Suppose a user is already using version A of my library. I release a newer version B.
If he can compile his code without change against B and correctly run with B, the change from A to B is said to be source compatible.
If he can compile his code against A and correctly run with B, the change from A to B is said to be binary compatible. This situation is common when using transitive dependency graphs without isolated module loading (e.g. OSGI). X is compiled against certain versions of Y and Z, and Y was compiled against a different certain version of Z. At runtime, Y's calls into Z may not be correct and may crash.
It is possible for changes to be source compatible, but binary incompatible. It is also possible for changes to be source incompatible and binary compatible.
Which compatibility do I use for semantic versioning? Do I use source compatibility to differentiate between major and minor/patch updates, or do I use binary compatibility to differentiate between major and minor/patch updates?
My current motivation is a Scala library. Scala binary compatibility can be very difficult to analyze and requires an good understand of compiler details. Source compatibility and binary incompatible is very common.
This isn't some bizarre edge case; this problem can appear in most any compiled, dynamically linked language.
Upvotes: 16
Views: 1652
Reputation: 83205
A few months later, I think I have a good conclusion.

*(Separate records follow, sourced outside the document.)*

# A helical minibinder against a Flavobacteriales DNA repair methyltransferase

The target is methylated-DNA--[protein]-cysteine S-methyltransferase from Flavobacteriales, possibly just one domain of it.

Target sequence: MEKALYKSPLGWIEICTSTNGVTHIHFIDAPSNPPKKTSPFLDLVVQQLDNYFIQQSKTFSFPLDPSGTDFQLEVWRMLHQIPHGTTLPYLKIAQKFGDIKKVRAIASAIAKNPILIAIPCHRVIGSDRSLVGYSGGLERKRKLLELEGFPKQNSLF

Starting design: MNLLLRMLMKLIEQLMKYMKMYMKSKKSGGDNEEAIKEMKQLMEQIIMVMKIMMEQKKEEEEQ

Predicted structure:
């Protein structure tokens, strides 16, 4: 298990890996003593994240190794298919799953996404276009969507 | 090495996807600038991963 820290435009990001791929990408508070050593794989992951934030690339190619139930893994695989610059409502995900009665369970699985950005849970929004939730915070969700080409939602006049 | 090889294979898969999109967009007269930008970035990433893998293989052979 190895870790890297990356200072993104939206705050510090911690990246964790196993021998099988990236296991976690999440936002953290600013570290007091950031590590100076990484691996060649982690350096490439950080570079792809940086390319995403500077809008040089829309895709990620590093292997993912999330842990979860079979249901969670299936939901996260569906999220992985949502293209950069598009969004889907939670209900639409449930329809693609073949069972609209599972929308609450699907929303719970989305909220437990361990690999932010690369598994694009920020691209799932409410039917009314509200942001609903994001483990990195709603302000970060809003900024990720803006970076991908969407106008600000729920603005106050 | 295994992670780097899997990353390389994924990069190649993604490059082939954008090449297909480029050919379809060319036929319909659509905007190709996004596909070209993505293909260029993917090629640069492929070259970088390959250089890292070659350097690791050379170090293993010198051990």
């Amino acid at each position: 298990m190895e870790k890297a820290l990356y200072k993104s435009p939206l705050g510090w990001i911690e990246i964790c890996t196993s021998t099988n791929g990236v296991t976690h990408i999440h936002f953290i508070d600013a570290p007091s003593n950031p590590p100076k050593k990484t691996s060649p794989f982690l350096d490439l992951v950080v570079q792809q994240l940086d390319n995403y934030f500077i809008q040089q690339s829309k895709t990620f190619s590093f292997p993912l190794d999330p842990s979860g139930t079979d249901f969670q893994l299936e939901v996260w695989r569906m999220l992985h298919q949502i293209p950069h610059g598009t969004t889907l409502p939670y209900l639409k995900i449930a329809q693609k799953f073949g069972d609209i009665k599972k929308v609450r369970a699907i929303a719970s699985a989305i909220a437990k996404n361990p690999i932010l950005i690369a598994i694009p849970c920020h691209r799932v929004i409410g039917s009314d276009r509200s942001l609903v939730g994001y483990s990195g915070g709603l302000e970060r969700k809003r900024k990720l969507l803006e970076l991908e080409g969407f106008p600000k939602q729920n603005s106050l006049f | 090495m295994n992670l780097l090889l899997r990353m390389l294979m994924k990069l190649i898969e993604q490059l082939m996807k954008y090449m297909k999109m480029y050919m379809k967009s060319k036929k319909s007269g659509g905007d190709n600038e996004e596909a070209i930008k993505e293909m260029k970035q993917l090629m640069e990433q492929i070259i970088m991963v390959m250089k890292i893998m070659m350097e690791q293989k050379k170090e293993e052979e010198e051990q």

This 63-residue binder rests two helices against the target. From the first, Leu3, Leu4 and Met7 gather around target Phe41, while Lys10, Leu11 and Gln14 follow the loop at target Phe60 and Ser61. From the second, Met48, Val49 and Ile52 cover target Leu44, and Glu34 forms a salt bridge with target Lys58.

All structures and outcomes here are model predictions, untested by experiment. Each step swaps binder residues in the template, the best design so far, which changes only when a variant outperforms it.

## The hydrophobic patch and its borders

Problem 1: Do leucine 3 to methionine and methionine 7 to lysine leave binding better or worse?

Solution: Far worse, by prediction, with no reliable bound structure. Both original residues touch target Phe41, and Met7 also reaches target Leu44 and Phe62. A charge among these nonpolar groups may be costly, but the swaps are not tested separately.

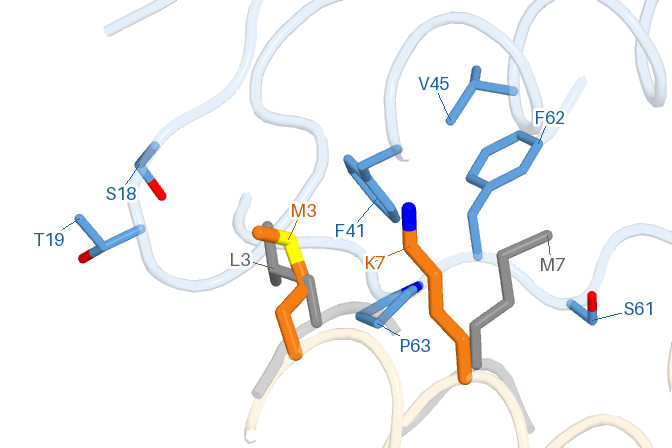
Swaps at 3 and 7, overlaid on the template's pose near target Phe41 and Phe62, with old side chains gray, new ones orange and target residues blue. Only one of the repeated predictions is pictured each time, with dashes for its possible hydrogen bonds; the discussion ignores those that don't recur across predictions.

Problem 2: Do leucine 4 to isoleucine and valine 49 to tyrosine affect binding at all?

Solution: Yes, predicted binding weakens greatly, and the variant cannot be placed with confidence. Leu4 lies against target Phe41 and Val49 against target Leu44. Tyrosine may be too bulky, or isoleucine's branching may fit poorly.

Semantic versioning should consider both, and follow the "most changed" one.
If either source compatibility or binary compatibility changes, it should -- according to semantic versioning -- be a new major version.
In my case for Scala, binary compatibility can be sometimes be rather difficult to determine. There are several JAR API diffing tools, e.g. JDiff.
Upvotes: 15
Reputation: 7430
To answer this question, pretend that you are a user that is not also a programmer. From their point of view, source code is worthless; they don't understand it and it's meaningless to them. On the other hand, they have a file containing object code and they know that it needs to go somewhere. Only the version of the binary matters to them.
That's not, however, the end of the story. Your question implicitly contains the kernel of a much better answer. There are two kinds of the compatibility and so there should be two version sequences. The question itself contains a dysfunctional assumption, namely, that there should be only one version sequence.
Now, if you have two version sequences and, in addition, create an automatic way on the user end to convert source-compatible versions into object-compatible versions, you've alleviated your problem. Being able to do this requires explicitly specifying how you do the conversion, such as things like compiler version, interpreter version, command line arguments, etc.
In short, the best answer to the stated question is that it applies to both of them.